The lines from the top of the records below through the one containing "structure tokens, strides" are to be transcribed exactly, and nothing else is to be added.

*** Dataset excerpts ***

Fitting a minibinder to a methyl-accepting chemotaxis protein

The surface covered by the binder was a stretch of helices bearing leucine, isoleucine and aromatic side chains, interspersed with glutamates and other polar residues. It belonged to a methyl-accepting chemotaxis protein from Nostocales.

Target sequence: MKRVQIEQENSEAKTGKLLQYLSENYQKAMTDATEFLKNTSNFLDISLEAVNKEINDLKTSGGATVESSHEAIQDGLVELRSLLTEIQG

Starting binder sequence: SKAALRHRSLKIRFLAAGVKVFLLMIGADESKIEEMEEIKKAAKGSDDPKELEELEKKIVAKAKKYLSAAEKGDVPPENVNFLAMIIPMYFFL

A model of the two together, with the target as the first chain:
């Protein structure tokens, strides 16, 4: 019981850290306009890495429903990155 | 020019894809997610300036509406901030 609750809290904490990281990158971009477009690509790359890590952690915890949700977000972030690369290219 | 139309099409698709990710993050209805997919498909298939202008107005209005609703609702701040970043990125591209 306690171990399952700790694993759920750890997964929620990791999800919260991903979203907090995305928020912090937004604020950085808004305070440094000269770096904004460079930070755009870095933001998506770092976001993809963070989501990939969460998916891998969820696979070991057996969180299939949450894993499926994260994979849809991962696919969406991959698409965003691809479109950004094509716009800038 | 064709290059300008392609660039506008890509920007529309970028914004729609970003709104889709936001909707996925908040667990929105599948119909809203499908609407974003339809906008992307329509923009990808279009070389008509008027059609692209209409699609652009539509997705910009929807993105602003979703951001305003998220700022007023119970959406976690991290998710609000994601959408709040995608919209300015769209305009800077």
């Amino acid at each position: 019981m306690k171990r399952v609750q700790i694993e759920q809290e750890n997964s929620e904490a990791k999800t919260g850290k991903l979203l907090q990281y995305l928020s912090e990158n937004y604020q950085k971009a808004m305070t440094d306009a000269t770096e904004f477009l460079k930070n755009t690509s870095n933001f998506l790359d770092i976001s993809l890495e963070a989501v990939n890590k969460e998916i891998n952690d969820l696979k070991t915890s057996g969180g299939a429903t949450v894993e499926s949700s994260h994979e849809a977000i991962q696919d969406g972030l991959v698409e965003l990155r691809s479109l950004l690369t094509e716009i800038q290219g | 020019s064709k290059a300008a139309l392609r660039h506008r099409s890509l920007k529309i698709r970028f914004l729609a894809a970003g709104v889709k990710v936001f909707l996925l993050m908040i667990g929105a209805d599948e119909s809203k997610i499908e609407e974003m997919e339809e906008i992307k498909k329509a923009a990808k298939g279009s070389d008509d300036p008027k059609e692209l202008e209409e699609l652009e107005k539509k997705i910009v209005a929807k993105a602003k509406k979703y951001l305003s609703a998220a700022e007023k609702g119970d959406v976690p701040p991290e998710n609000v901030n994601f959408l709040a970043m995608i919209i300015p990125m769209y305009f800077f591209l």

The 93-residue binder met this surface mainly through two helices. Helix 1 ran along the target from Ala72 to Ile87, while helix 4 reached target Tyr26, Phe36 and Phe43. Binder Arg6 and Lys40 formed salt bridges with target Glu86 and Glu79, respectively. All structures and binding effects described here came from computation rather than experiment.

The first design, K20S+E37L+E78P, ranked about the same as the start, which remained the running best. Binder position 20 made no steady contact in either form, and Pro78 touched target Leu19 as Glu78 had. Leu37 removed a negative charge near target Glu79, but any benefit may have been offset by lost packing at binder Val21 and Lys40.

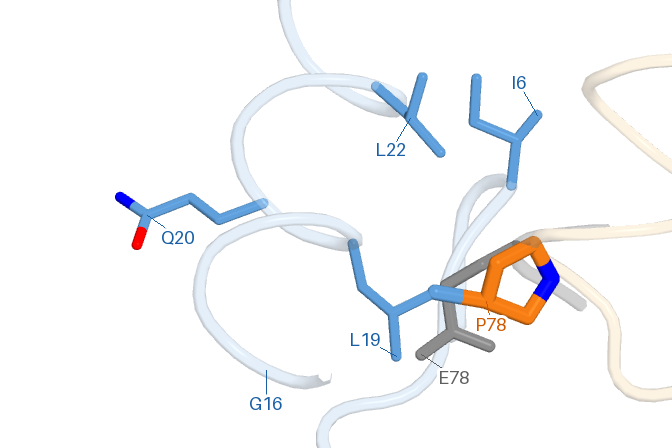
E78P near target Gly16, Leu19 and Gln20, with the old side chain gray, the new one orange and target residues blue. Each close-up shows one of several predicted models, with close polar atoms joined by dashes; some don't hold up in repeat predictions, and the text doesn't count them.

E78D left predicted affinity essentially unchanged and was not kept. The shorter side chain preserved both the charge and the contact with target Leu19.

***

**Answer:**
Fitting a minibinder to a methyl-accepting chemotaxis protein

The surface covered by the binder was a stretch of helices bearing leucine, isoleucine and aromatic side chains, interspersed with glutamates and other polar residues. It belonged to a methyl-accepting chemotaxis protein from Nostocales.

Target sequence: MKRVQIEQENSEAKTGKLLQYLSENYQKAMTDATEFLKNTSNFLDISLEAVNKEINDLKTSGGATVESSHEAIQDGLVELRSLLTEIQG

Starting binder sequence: SKAALRHRSLKIRFLAAGVKVFLLMIGADESKIEEMEEIKKAAKGSDDPKELEELEKKIVAKAKKYLSAAEKGDVPPENVNFLAMIIPMYFFL

A model of the two together, with the target as the first chain:
């Protein structure tokens, strides 16, 4: 019981850290306009890495429903990155 | 020019894809997610300036509406901030 609750809290904490990281990158971009477009690509790359890590952690915890949700977000972030690369290219 | 139309099409698709990710993050209805997919498909298939202008107005209005609703609702701040970043990125591209 306690171990399952700790694993759920750890997964929620990791999800919260991903979203907090995305928020912090937004604020950085808004305070440094000269770096904004460079930070755009870095933001998506770092976001993809963070989501990939969460998916891998969820696979070991057996969180299939949450894993499926994260994979849809991962696919969406991959698409965003691809479109950004094509716009800038 | 064709290059300008392609660039506008890509920007529309970028914004729609970003709104889709936001909707996925908040667990929105599948119909809203499908609407974003339809906008992307329509923009990808279009070389008509008027059609692209209409699609652009539509997705910009929807993105602003979703951001305003998220700022007023119970959406976690991290998710609000994601959408709040995608919209300015769209305009800077």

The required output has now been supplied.